### WHAT TO PRODUCE
In your copy of the data, keep every word exact and include no pictures.

[Records excerpted from a collection]
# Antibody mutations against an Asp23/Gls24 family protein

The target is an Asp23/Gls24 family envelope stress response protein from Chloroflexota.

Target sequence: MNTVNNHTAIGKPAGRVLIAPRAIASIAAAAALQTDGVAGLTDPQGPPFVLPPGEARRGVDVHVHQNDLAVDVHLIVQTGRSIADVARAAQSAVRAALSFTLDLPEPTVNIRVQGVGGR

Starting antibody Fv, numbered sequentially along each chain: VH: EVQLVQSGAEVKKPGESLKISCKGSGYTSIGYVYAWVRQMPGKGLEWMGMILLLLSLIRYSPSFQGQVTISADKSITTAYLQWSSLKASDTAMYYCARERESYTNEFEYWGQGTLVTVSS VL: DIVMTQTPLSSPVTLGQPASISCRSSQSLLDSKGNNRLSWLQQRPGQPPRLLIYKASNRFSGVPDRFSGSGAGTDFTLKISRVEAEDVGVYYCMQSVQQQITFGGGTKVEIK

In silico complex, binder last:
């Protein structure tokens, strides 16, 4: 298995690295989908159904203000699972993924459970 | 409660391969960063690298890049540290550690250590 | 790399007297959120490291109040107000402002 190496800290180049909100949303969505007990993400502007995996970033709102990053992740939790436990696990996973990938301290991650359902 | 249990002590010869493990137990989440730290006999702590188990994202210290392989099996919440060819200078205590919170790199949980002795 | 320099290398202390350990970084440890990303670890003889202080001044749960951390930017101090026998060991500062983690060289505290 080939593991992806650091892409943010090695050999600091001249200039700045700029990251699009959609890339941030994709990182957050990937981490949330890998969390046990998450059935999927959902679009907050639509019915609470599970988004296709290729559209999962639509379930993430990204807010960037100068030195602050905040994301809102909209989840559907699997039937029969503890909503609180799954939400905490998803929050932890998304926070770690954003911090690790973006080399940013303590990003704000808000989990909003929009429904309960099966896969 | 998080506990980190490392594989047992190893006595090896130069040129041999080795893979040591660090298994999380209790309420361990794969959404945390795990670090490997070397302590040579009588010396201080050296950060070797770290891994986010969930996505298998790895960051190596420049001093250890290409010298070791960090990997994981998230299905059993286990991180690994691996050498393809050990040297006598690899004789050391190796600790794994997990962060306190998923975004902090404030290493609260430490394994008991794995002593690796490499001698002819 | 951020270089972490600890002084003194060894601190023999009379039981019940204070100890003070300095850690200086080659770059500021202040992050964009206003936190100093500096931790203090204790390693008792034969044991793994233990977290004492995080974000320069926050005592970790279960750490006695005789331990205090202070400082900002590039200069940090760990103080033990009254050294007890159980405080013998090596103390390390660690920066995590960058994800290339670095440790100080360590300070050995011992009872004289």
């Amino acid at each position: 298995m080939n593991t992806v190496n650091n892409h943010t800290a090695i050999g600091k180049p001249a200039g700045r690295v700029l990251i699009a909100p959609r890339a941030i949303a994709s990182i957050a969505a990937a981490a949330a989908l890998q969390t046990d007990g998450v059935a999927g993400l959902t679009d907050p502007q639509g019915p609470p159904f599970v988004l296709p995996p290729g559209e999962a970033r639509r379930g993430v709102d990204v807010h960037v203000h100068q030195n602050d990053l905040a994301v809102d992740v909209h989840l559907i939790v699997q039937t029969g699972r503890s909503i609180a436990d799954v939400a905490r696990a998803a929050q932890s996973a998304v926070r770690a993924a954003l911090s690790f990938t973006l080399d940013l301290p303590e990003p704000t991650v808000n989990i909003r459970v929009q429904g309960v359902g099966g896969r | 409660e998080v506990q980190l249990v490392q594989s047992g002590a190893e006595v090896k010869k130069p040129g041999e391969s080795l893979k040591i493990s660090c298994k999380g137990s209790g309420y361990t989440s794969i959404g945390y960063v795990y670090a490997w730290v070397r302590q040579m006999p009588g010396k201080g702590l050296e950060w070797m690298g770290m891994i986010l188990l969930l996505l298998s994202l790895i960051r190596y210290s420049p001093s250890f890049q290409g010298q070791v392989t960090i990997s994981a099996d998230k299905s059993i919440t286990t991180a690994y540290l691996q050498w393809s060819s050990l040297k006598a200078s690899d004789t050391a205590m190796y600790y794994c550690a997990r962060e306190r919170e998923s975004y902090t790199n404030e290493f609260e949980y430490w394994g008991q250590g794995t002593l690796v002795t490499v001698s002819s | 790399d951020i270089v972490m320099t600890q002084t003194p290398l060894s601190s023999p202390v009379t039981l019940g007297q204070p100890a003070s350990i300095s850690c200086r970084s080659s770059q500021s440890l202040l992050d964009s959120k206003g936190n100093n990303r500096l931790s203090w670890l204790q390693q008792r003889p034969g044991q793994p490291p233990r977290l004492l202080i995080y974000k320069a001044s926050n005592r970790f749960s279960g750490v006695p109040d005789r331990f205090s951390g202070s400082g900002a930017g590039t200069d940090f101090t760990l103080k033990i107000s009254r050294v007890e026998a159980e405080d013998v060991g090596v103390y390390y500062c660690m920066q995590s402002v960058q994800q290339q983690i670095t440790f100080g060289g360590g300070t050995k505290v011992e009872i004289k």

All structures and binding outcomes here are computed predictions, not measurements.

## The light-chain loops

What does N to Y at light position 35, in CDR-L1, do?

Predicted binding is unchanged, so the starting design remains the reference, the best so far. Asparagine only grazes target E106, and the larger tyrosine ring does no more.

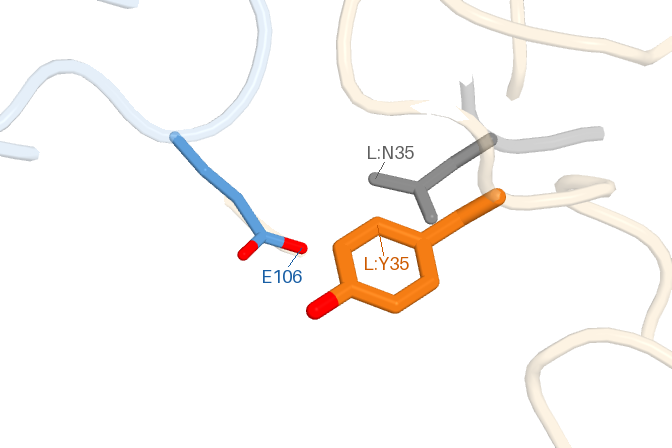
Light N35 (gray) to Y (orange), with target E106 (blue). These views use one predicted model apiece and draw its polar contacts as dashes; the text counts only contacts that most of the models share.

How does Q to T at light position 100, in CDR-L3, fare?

### EXERCISE ANSWER
# Antibody mutations against an Asp23/Gls24 family protein

The target is an Asp23/Gls24 family envelope stress response protein from Chloroflexota.

Target sequence: MNTVNNHTAIGKPAGRVLIAPRAIASIAAAAALQTDGVAGLTDPQGPPFVLPPGEARRGVDVHVHQNDLAVDVHLIVQTGRSIADVARAAQSAVRAALSFTLDLPEPTVNIRVQGVGGR

Starting antibody Fv, numbered sequentially along each chain: VH: EVQLVQSGAEVKKPGESLKISCKGSGYTSIGYVYAWVRQMPGKGLEWMGMILLLLSLIRYSPSFQGQVTISADKSITTAYLQWSSLKASDTAMYYCARERESYTNEFEYWGQGTLVTVSS VL: DIVMTQTPLSSPVTLGQPASISCRSSQSLLDSKGNNRLSWLQQRPGQPPRLLIYKASNRFSGVPDRFSGSGAGTDFTLKISRVEAEDVGVYYCMQSVQQQITFGGGTKVEIK

In silico complex, binder last:
């Protein structure tokens, strides 16, 4: 298995690295989908159904203000699972993924459970 | 409660391969960063690298890049540290550690250590 | 790399007297959120490291109040107000402002 190496800290180049909100949303969505007990993400502007995996970033709102990053992740939790436990696990996973990938301290991650359902 | 249990002590010869493990137990989440730290006999702590188990994202210290392989099996919440060819200078205590919170790199949980002795 | 320099290398202390350990970084440890990303670890003889202080001044749960951390930017101090026998060991500062983690060289505290 080939593991992806650091892409943010090695050999600091001249200039700045700029990251699009959609890339941030994709990182957050990937981490949330890998969390046990998450059935999927959902679009907050639509019915609470599970988004296709290729559209999962639509379930993430990204807010960037100068030195602050905040994301809102909209989840559907699997039937029969503890909503609180799954939400905490998803929050932890998304926070770690954003911090690790973006080399940013303590990003704000808000989990909003929009429904309960099966896969 | 998080506990980190490392594989047992190893006595090896130069040129041999080795893979040591660090298994999380209790309420361990794969959404945390795990670090490997070397302590040579009588010396201080050296950060070797770290891994986010969930996505298998790895960051190596420049001093250890290409010298070791960090990997994981998230299905059993286990991180690994691996050498393809050990040297006598690899004789050391190796600790794994997990962060306190998923975004902090404030290493609260430490394994008991794995002593690796490499001698002819 | 951020270089972490600890002084003194060894601190023999009379039981019940204070100890003070300095850690200086080659770059500021202040992050964009206003936190100093500096931790203090204790390693008792034969044991793994233990977290004492995080974000320069926050005592970790279960750490006695005789331990205090202070400082900002590039200069940090760990103080033990009254050294007890159980405080013998090596103390390390660690920066995590960058994800290339670095440790100080360590300070050995011992009872004289």
């Amino acid at each position: 298995m080939n593991t992806v190496n650091n892409h943010t800290a090695i050999g600091k180049p001249a200039g700045r690295v700029l990251i699009a909100p959609r890339a941030i949303a994709s990182i957050a969505a990937a981490a949330a989908l890998q969390t046990d007990g998450v059935a999927g993400l959902t679009d907050p502007q639509g019915p609470p159904f599970v988004l296709p995996p290729g559209e999962a970033r639509r379930g993430v709102d990204v807010h960037v203000h100068q030195n602050d990053l905040a994301v809102d992740v909209h989840l559907i939790v699997q039937t029969g699972r503890s909503i609180a436990d799954v939400a905490r696990a998803a929050q932890s996973a998304v926070r770690a993924a954003l911090s690790f990938t973006l080399d940013l301290p303590e990003p704000t991650v808000n989990i909003r459970v929009q429904g309960v359902g099966g896969r | 409660e998080v506990q980190l249990v490392q594989s047992g002590a190893e006595v090896k010869k130069p040129g041999e391969s080795l893979k040591i493990s660090c298994k999380g137990s209790g309420y361990t989440s794969i959404g945390y960063v795990y670090a490997w730290v070397r302590q040579m006999p009588g010396k201080g702590l050296e950060w070797m690298g770290m891994i986010l188990l969930l996505l298998s994202l790895i960051r190596y210290s420049p001093s250890f890049q290409g010298q070791v392989t960090i990997s994981a099996d998230k299905s059993i919440t286990t991180a690994y540290l691996q050498w393809s060819s050990l040297k006598a200078s690899d004789t050391a205590m190796y600790y794994c550690a997990r962060e306190r919170e998923s975004y902090t790199n404030e290493f609260e949980y430490w394994g008991q250590g794995t002593l690796v002795t490499v001698s002819s | 790399d951020i270089v972490m320099t600890q002084t003194p290398l060894s601190s023999p202390v009379t039981l019940g007297q204070p100890a003070s350990i300095s850690c200086r970084s080659s770059q500021s440890l202040l992050d964009s959120k206003g936190n100093n990303r500096l931790s203090w670890l204790q390693q008792r003889p034969g044991q793994p490291p233990r977290l004492l202080i995080y974000k320069a001044s926050n005592r970790f749960s279960g750490v006695p109040d005789r331990f205090s951390g202070s400082g900002a930017g590039t200069d940090f101090t760990l103080k033990i107000s009254r050294v007890e026998a159980e405080d013998v060991g090596v103390y390390y500062c660690m920066q995590s402002v960058q994800q290339q983690i670095t440790f100080g060289g360590g300070t050995k505290v011992e009872i004289k």

All structures and binding outcomes here are computed predictions, not measurements.

## The light-chain loops

What does N to Y at light position 35, in CDR-L1, do?

Predicted binding is unchanged, so the starting design remains the reference, the best so far. Asparagine only grazes target E106, and the larger tyrosine ring does no more.

Light N35 (gray) to Y (orange), with target E106 (blue). These views use one predicted model apiece and draw its polar contacts as dashes; the text counts only contacts that most of the models share.

How does Q to T at light position 100, in CDR-L3, fare?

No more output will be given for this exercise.